Each record below should be printed exactly as it was written.

Items from a data source
-----

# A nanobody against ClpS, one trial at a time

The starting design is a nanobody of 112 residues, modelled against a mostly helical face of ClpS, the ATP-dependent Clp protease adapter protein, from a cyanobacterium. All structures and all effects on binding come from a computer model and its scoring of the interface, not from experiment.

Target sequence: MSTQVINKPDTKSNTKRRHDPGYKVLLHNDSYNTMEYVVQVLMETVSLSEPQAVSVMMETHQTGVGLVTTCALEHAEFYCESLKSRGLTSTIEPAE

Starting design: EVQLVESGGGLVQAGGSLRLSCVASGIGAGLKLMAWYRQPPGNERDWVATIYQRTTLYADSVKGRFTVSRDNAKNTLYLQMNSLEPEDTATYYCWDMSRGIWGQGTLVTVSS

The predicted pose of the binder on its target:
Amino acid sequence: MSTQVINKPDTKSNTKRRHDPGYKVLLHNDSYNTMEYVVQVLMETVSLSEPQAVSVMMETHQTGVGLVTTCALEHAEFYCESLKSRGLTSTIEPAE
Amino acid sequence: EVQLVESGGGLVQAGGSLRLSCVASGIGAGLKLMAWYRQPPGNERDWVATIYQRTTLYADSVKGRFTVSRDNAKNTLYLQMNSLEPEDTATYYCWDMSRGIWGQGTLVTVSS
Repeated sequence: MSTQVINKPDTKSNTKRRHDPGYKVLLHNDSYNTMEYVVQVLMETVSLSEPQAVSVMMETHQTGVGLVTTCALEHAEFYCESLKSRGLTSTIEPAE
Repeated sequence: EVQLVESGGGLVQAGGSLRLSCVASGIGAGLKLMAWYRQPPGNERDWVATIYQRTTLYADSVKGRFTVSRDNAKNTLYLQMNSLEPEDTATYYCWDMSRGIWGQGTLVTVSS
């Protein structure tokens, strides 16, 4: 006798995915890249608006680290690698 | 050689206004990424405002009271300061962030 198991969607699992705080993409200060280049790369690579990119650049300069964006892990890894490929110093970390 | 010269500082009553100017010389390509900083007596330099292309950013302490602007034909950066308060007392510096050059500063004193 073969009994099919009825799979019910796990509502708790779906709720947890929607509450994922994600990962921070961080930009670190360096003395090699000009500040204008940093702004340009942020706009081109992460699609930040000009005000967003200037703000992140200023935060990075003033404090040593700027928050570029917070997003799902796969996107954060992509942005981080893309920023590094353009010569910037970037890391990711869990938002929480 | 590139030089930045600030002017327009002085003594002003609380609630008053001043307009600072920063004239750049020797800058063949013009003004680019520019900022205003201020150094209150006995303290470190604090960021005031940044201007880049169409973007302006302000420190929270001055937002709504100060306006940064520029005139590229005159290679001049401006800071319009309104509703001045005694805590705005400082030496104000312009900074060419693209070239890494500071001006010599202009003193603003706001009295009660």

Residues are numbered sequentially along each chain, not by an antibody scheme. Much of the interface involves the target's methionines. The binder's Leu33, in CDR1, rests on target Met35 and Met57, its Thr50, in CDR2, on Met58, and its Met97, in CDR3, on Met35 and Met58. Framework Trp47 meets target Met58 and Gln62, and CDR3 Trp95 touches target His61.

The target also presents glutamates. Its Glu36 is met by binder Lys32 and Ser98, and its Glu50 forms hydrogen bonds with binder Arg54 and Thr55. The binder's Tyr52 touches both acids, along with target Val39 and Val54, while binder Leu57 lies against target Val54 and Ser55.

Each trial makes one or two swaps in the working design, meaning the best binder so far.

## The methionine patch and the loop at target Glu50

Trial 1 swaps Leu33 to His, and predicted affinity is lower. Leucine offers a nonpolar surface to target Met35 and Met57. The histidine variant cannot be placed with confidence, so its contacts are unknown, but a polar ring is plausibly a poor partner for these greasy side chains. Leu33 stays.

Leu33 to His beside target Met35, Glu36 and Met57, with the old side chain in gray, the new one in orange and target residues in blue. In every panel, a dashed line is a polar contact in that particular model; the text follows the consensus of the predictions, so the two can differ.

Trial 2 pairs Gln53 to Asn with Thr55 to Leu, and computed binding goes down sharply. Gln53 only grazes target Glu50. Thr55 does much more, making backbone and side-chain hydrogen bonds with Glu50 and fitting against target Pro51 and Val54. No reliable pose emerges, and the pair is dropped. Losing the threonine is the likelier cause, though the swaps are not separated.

-----

### EXERCISE OUTPUT
# A nanobody against ClpS, one trial at a time

The starting design is a nanobody of 112 residues, modelled against a mostly helical face of ClpS, the ATP-dependent Clp protease adapter protein, from a cyanobacterium. All structures and all effects on binding come from a computer model and its scoring of the interface, not from experiment.

Target sequence: MSTQVINKPDTKSNTKRRHDPGYKVLLHNDSYNTMEYVVQVLMETVSLSEPQAVSVMMETHQTGVGLVTTCALEHAEFYCESLKSRGLTSTIEPAE

Starting design: EVQLVESGGGLVQAGGSLRLSCVASGIGAGLKLMAWYRQPPGNERDWVATIYQRTTLYADSVKGRFTVSRDNAKNTLYLQMNSLEPEDTATYYCWDMSRGIWGQGTLVTVSS

The predicted pose of the binder on its target:
Amino acid sequence: MSTQVINKPDTKSNTKRRHDPGYKVLLHNDSYNTMEYVVQVLMETVSLSEPQAVSVMMETHQTGVGLVTTCALEHAEFYCESLKSRGLTSTIEPAE
Amino acid sequence: EVQLVESGGGLVQAGGSLRLSCVASGIGAGLKLMAWYRQPPGNERDWVATIYQRTTLYADSVKGRFTVSRDNAKNTLYLQMNSLEPEDTATYYCWDMSRGIWGQGTLVTVSS
Repeated sequence: MSTQVINKPDTKSNTKRRHDPGYKVLLHNDSYNTMEYVVQVLMETVSLSEPQAVSVMMETHQTGVGLVTTCALEHAEFYCESLKSRGLTSTIEPAE
Repeated sequence: EVQLVESGGGLVQAGGSLRLSCVASGIGAGLKLMAWYRQPPGNERDWVATIYQRTTLYADSVKGRFTVSRDNAKNTLYLQMNSLEPEDTATYYCWDMSRGIWGQGTLVTVSS
């Protein structure tokens, strides 16, 4: 006798995915890249608006680290690698 | 050689206004990424405002009271300061962030 198991969607699992705080993409200060280049790369690579990119650049300069964006892990890894490929110093970390 | 010269500082009553100017010389390509900083007596330099292309950013302490602007034909950066308060007392510096050059500063004193 073969009994099919009825799979019910796990509502708790779906709720947890929607509450994922994600990962921070961080930009670190360096003395090699000009500040204008940093702004340009942020706009081109992460699609930040000009005000967003200037703000992140200023935060990075003033404090040593700027928050570029917070997003799902796969996107954060992509942005981080893309920023590094353009010569910037970037890391990711869990938002929480 | 590139030089930045600030002017327009002085003594002003609380609630008053001043307009600072920063004239750049020797800058063949013009003004680019520019900022205003201020150094209150006995303290470190604090960021005031940044201007880049169409973007302006302000420190929270001055937002709504100060306006940064520029005139590229005159290679001049401006800071319009309104509703001045005694805590705005400082030496104000312009900074060419693209070239890494500071001006010599202009003193603003706001009295009660």

Residues are numbered sequentially along each chain, not by an antibody scheme. Much of the interface involves the target's methionines. The binder's Leu33, in CDR1, rests on target Met35 and Met57, its Thr50, in CDR2, on Met58, and its Met97, in CDR3, on Met35 and Met58. Framework Trp47 meets target Met58 and Gln62, and CDR3 Trp95 touches target His61.

The target also presents glutamates. Its Glu36 is met by binder Lys32 and Ser98, and its Glu50 forms hydrogen bonds with binder Arg54 and Thr55. The binder's Tyr52 touches both acids, along with target Val39 and Val54, while binder Leu57 lies against target Val54 and Ser55.

Each trial makes one or two swaps in the working design, meaning the best binder so far.

## The methionine patch and the loop at target Glu50

Trial 1 swaps Leu33 to His, and predicted affinity is lower. Leucine offers a nonpolar surface to target Met35 and Met57. The histidine variant cannot be placed with confidence, so its contacts are unknown, but a polar ring is plausibly a poor partner for these greasy side chains. Leu33 stays.

Leu33 to His beside target Met35, Glu36 and Met57, with the old side chain in gray, the new one in orange and target residues in blue. In every panel, a dashed line is a polar contact in that particular model; the text follows the consensus of the predictions, so the two can differ.

Trial 2 pairs Gln53 to Asn with Thr55 to Leu, and computed binding goes down sharply. Gln53 only grazes target Glu50. Thr55 does much more, making backbone and side-chain hydrogen bonds with Glu50 and fitting against target Pro51 and Val54. No reliable pose emerges, and the pair is dropped. Losing the threonine is the likelier cause, though the swaps are not separated.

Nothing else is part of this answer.